Task requirements:
Please return every line of the records below that holds the word "Amino".

--- Data extract Enclosed Below ---

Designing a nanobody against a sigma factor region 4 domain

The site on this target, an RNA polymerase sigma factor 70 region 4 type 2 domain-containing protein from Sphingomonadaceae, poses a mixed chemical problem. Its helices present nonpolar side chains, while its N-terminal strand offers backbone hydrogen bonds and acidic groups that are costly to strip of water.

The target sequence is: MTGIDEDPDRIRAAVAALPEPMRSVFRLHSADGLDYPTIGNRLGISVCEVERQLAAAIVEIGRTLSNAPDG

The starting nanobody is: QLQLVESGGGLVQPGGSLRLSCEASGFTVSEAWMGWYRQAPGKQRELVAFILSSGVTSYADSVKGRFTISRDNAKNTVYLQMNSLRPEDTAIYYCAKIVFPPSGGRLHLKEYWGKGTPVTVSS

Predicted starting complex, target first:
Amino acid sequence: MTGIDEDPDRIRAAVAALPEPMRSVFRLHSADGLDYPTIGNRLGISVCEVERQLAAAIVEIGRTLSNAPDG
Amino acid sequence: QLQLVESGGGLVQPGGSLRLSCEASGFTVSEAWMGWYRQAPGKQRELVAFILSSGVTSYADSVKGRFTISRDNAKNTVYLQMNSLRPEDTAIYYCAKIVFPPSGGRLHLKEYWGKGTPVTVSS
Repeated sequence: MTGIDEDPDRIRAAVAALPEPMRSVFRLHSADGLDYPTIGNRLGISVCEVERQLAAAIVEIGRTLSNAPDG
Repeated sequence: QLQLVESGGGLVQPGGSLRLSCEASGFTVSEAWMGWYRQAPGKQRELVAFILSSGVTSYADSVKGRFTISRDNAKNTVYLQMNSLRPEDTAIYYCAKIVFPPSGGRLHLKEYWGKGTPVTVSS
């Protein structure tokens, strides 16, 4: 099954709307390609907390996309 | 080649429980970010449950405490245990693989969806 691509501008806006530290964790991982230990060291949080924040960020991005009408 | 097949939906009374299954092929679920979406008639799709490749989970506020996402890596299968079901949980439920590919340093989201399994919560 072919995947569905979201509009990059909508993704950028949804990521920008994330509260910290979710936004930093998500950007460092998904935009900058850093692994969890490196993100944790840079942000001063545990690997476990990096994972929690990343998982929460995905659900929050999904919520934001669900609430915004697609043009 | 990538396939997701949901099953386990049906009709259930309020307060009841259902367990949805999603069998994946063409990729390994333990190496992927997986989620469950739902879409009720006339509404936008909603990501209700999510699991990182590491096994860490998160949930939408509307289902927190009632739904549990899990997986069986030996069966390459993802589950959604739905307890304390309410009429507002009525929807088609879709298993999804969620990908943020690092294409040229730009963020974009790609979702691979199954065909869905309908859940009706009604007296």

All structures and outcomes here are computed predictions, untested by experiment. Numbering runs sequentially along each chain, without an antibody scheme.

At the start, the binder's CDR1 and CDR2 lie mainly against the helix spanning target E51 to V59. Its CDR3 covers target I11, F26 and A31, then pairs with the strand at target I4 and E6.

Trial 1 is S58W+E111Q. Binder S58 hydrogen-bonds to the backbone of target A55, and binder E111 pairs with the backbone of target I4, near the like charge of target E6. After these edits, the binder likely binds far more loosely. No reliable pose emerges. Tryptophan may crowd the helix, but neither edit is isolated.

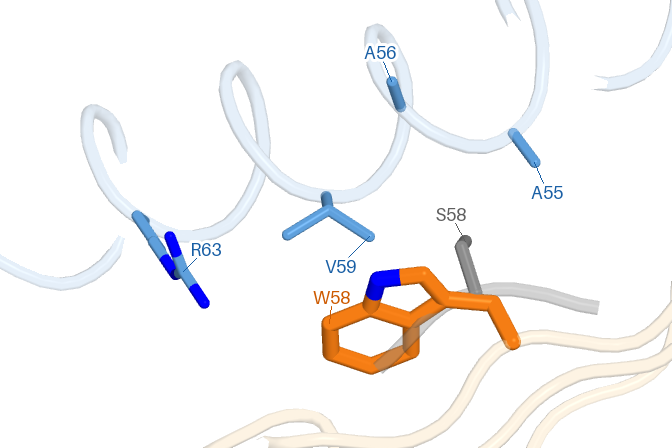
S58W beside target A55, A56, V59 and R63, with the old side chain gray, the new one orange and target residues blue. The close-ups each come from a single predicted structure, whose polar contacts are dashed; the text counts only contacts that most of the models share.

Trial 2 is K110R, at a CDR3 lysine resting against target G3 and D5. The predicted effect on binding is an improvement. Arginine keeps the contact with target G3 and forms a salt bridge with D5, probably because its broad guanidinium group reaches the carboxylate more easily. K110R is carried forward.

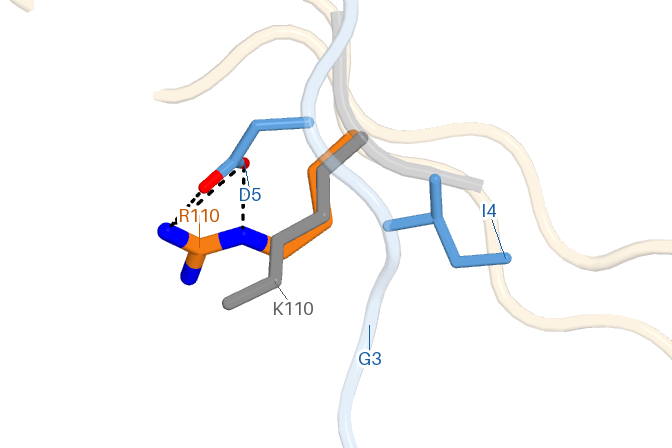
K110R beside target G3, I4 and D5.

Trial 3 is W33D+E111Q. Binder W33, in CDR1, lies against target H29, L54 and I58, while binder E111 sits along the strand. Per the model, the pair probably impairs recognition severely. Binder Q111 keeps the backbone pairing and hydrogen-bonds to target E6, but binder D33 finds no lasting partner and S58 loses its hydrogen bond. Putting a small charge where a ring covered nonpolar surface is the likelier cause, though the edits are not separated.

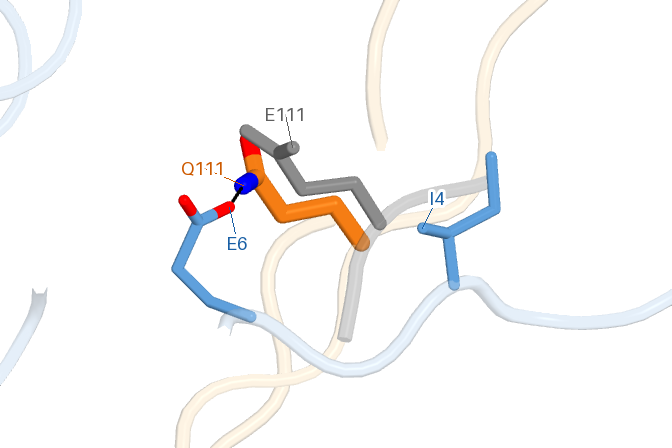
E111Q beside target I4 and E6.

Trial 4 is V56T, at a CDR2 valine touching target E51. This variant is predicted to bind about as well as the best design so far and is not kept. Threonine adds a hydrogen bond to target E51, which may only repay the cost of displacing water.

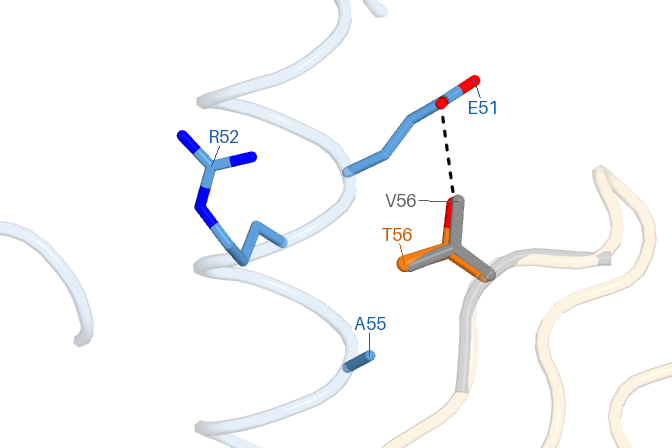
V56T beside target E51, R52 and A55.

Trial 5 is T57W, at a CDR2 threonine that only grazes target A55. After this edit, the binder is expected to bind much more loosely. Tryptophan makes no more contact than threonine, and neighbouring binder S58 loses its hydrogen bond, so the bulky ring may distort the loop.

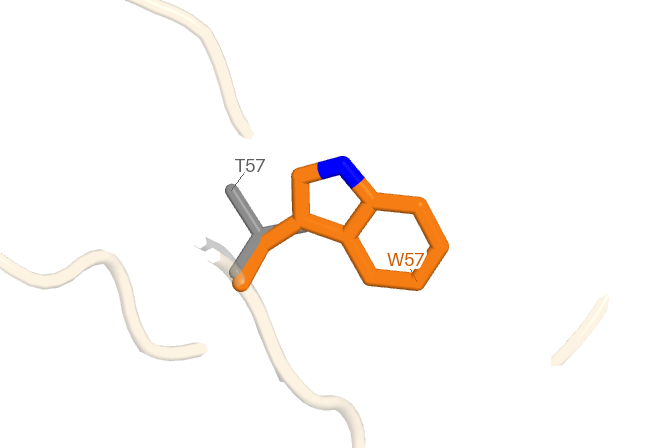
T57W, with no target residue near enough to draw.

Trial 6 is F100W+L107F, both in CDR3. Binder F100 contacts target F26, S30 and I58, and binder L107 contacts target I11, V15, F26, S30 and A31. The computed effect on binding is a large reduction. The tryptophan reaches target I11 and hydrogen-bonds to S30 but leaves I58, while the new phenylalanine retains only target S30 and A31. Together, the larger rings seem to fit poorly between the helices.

--- End of Enclosed Data extract ---

Exercise result:
Amino acid sequence: MTGIDEDPDRIRAAVAALPEPMRSVFRLHSADGLDYPTIGNRLGISVCEVERQLAAAIVEIGRTLSNAPDG
Amino acid sequence: QLQLVESGGGLVQPGGSLRLSCEASGFTVSEAWMGWYRQAPGKQRELVAFILSSGVTSYADSVKGRFTISRDNAKNTVYLQMNSLRPEDTAIYYCAKIVFPPSGGRLHLKEYWGKGTPVTVSS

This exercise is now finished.